Er öffnete die Tür und ließ Emily und, was Emily peinlich war, auch Levin herein und führte sie in sein Zimmer. Seine Mitbewohner waren zum Glück nicht zu Hause, da sie ihre Semesterferien woanders verbrachten, sodass sie sich wenigstens nicht auch noch dafür schuldig fühlte, sie ebenfalls aus dem Bett geklingelt zu haben.
Emily setzte sich auf Chris Bett, wo Levin sich zu ihrer Empörung neben ihr niederließ. Chris hob die Augenbrauen, sagte jedoch nichts und sank in seinen Sessel.
"Emily, was ist passiert?" Er schien beschlossen zu haben, Levin, der sich entspannt zurückgelehnt hatte und neugierig seine Umgebung musterte, zu ignorieren.
"Ich- Es ist kompliziert", begann sie und erzählte ihm, was alles passiert war, seit sie seine Wohnung verlassen hatte, wobei sie jedoch versuchte es nicht so seltsam wirken zu lassen, dass Levin immer plötzlich aufgetaucht war. Für Chris musste es sich so anhören, als wäre Levin die ganze Zeit bei ihr gewesen. Auch nicht viel besser. Chris sah sie für ein paar Augenblicke nur an.

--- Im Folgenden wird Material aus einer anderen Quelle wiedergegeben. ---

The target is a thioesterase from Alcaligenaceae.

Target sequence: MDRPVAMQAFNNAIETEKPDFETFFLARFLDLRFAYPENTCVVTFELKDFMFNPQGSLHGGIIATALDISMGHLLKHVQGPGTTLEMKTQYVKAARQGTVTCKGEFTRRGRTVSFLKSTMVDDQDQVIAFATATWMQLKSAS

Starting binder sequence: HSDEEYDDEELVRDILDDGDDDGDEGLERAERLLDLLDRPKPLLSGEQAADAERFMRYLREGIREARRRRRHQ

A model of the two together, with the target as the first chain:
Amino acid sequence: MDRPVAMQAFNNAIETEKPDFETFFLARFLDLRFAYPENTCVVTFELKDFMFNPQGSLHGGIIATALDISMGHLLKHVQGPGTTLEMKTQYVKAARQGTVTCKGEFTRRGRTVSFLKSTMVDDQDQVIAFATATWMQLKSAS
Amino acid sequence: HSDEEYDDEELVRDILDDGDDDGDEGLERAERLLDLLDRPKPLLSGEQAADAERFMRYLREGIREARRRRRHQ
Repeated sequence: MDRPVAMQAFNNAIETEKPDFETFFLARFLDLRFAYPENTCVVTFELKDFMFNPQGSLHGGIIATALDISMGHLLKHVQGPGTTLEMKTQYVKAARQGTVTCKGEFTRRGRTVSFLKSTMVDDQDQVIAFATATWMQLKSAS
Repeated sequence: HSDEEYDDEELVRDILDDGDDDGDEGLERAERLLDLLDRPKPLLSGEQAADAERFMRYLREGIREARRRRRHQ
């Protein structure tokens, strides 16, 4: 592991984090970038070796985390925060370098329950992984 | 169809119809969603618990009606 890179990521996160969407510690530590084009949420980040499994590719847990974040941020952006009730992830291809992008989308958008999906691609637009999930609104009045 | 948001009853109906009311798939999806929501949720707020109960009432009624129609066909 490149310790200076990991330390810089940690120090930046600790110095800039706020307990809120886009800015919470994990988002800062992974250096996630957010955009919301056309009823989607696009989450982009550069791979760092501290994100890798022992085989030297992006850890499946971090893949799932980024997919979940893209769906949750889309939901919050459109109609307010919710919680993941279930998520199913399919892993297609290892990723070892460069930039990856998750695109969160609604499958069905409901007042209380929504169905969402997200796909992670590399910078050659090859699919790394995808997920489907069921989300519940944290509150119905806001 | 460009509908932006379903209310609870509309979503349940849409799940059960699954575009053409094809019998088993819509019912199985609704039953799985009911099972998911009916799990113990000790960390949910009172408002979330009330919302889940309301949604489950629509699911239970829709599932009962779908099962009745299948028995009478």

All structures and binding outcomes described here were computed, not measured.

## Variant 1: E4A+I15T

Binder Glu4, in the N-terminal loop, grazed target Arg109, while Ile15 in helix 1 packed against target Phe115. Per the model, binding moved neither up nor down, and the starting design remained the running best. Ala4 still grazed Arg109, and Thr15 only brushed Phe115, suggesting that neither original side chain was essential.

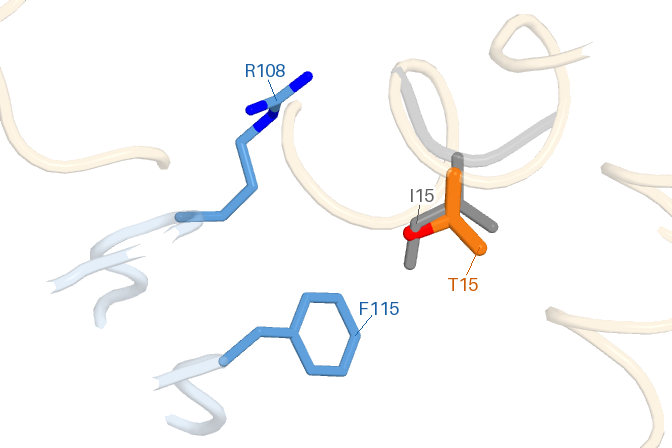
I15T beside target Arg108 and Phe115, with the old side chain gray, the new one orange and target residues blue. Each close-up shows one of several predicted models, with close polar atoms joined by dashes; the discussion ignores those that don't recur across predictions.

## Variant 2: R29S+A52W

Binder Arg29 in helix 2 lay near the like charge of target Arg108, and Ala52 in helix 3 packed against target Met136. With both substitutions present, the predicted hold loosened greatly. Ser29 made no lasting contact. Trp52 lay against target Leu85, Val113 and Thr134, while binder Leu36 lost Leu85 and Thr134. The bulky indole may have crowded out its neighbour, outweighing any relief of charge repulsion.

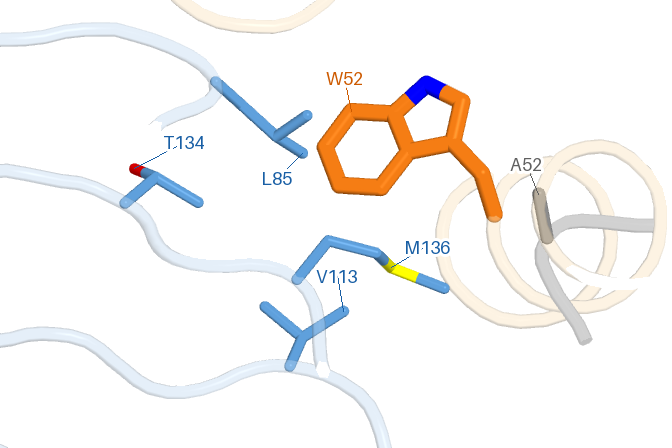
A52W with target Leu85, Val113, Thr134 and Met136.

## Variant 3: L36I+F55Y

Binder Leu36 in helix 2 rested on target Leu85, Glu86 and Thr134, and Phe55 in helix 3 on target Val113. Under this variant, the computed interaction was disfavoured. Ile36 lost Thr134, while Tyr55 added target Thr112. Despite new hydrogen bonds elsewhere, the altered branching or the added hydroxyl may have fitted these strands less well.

"Aber dir geht es soweit gut?" Besorgt musterte er sie und Emily fielen wieder die ganzen kleinen Kratzer und die aufgeplatzte Lippe in ihrem Gesicht ein. Sie nickte.
"Also kann ich hierbleiben? Nur heute Nacht? Also den Rest, der davon noch übrig ist, meine ich." Erwartungsvoll sah sie ihn an und hoffte, obwohl sie sich dabei schäbig fühlte, dass ihre großen Augen auf ihn auch so wirkten, wie sie es scheinbar bei anderen Männern taten. Anziehend kann er mich ja kaum finden. Ich bin doch noch fast ein Kind für ihn, aber vielleicht funktioniert ja deswegen das Kindchenschema. Emily schob bei diesem Gedanken auch noch ihre Unterlippe vor und versuchte zu ignorieren, dass Levin neben ihr leise lachte und sachte den Kopf schüttelte. Chris nickte.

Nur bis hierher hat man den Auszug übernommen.